章鹏看震慑住了,把警棍别在腰后,自顾自地点燃一支烟。

“起来!”他冲着黄毛抬了抬下颌。

黄毛艰难地起身,血和尘土混在一起,满脸污垢。

“谁让你来的?”章鹏问。

“没谁让我来。”黄毛回答。

“后面那几个,把身份证拿出来。”章鹏吸了一口烟,冲后面说。

几个人站在原地,并不照办。

“石庆的人吗?”他问。

“不是不是,章警官,他们都是我的朋友。”黄毛赶忙拦在前头。

章鹏也看出了那个寸头腰间的东西。他犹豫了一下,用手指着黄毛的胸口。

“我告诉你,小螃蟹,我现在正‘缺数儿’呢,你们要是往枪口上撞,我就让你们在里头聚个齐儿,明白吗?”

“明白明白,我们不敢,不敢。”黄毛的外号叫小螃蟹。

“还有,我不管石庆想干什么,告诉他,有事来找我。他大病初愈,脑子出了问题,什么都想不起来了。”

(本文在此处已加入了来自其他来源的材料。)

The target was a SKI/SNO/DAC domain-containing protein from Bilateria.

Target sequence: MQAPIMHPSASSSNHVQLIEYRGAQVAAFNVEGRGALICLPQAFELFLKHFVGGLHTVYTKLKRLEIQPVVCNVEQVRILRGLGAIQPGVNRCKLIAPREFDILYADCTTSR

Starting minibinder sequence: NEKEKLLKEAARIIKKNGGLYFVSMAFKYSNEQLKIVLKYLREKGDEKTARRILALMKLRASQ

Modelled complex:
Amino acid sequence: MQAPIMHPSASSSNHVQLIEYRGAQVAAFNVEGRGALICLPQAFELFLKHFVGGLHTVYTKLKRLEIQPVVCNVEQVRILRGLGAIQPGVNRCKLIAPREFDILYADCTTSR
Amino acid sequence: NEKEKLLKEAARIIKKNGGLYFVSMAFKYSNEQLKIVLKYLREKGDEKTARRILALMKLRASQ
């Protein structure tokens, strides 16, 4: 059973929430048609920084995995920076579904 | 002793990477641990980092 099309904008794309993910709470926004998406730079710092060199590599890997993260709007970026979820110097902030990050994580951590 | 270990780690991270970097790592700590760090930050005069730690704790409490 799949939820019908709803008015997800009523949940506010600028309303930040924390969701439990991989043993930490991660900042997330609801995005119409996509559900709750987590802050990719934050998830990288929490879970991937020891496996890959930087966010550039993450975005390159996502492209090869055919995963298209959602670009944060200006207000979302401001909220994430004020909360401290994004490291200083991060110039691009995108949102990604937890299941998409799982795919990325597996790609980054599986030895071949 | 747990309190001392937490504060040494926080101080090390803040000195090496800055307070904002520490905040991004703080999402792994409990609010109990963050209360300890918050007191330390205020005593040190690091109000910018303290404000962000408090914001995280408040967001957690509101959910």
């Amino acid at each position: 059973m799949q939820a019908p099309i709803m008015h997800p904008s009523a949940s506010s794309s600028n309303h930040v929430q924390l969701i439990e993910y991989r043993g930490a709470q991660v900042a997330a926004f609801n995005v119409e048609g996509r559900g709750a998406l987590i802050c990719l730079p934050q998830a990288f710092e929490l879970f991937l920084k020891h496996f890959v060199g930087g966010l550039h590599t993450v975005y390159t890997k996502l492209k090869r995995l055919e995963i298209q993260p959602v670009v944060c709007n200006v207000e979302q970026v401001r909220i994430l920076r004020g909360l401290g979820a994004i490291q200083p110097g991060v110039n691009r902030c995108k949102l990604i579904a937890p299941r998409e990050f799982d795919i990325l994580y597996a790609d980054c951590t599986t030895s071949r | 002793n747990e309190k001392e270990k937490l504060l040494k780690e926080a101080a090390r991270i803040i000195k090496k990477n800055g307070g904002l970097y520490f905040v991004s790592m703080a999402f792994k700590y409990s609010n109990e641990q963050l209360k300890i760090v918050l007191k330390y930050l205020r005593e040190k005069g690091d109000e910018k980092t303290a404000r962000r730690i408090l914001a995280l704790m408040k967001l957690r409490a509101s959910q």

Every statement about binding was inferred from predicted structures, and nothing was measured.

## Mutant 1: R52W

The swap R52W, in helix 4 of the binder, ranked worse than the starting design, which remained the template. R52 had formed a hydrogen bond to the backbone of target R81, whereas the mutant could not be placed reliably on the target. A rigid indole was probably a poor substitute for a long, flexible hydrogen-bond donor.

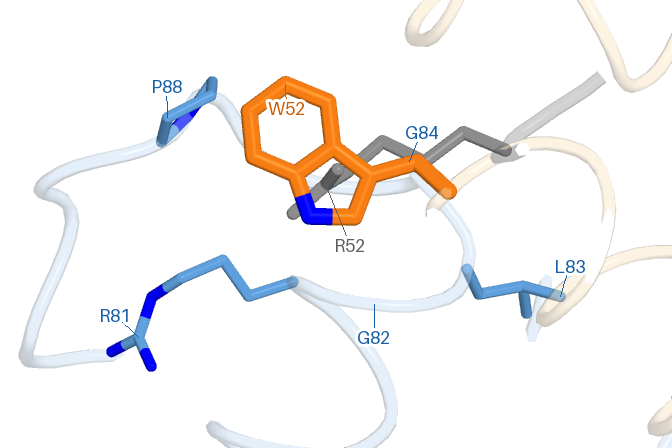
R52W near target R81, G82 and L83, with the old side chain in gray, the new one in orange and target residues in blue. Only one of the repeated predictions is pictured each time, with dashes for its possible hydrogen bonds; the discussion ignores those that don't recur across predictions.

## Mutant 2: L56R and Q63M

“找你?”身后的寸头突然说了话,“石庆要真来找你,你扛得动吗?”

“我问你话了吗?”章鹏一把将小螃蟹扒拉开。

“禁毒队的章队是吧?我知道你。”寸头说。

“哼,知道我什么?说说。”章鹏说。

“知道你狠啊。但我们都是守法公民,你们警察不就是保护我们的吗?”寸头的语气也很硬,“今天是小螃蟹叫我来的,我什么都没做。再说,你的那些事儿我们也不是不知道,哼……”他说着把手伸到腰间。章鹏警觉起来,往后退了一步,迅速掏出枪,指住寸头。

“别动!”

时间顿时凝固了,我站在两人之间,不知该如何是好。

“哈哈……哈哈哈哈……”寸头乐了,他还是把手伸了进去。

“再动开枪了!”章鹏警告道。

“警官,我烟瘾犯了,抽根烟也不行吗?”他说着缓缓地拽开衣襟,露出别在腰上的一个皮质烟盒。

“别紧张,电子烟。”寸头笑。

章鹏缓缓放下枪口,一把将我拢在身后。

“我不管你老大是石庆还是‘八庆’,也不管你是吸烟还是吸毒,一句话,有事儿先找我。你们要是得寸进尺,就别怪我不客气!”章鹏说这话的时候很爷们儿。

寸头与章鹏对视着,眼神慢慢缓和下来。“得,那我就再给你三天时间,三天。”他冲我说着。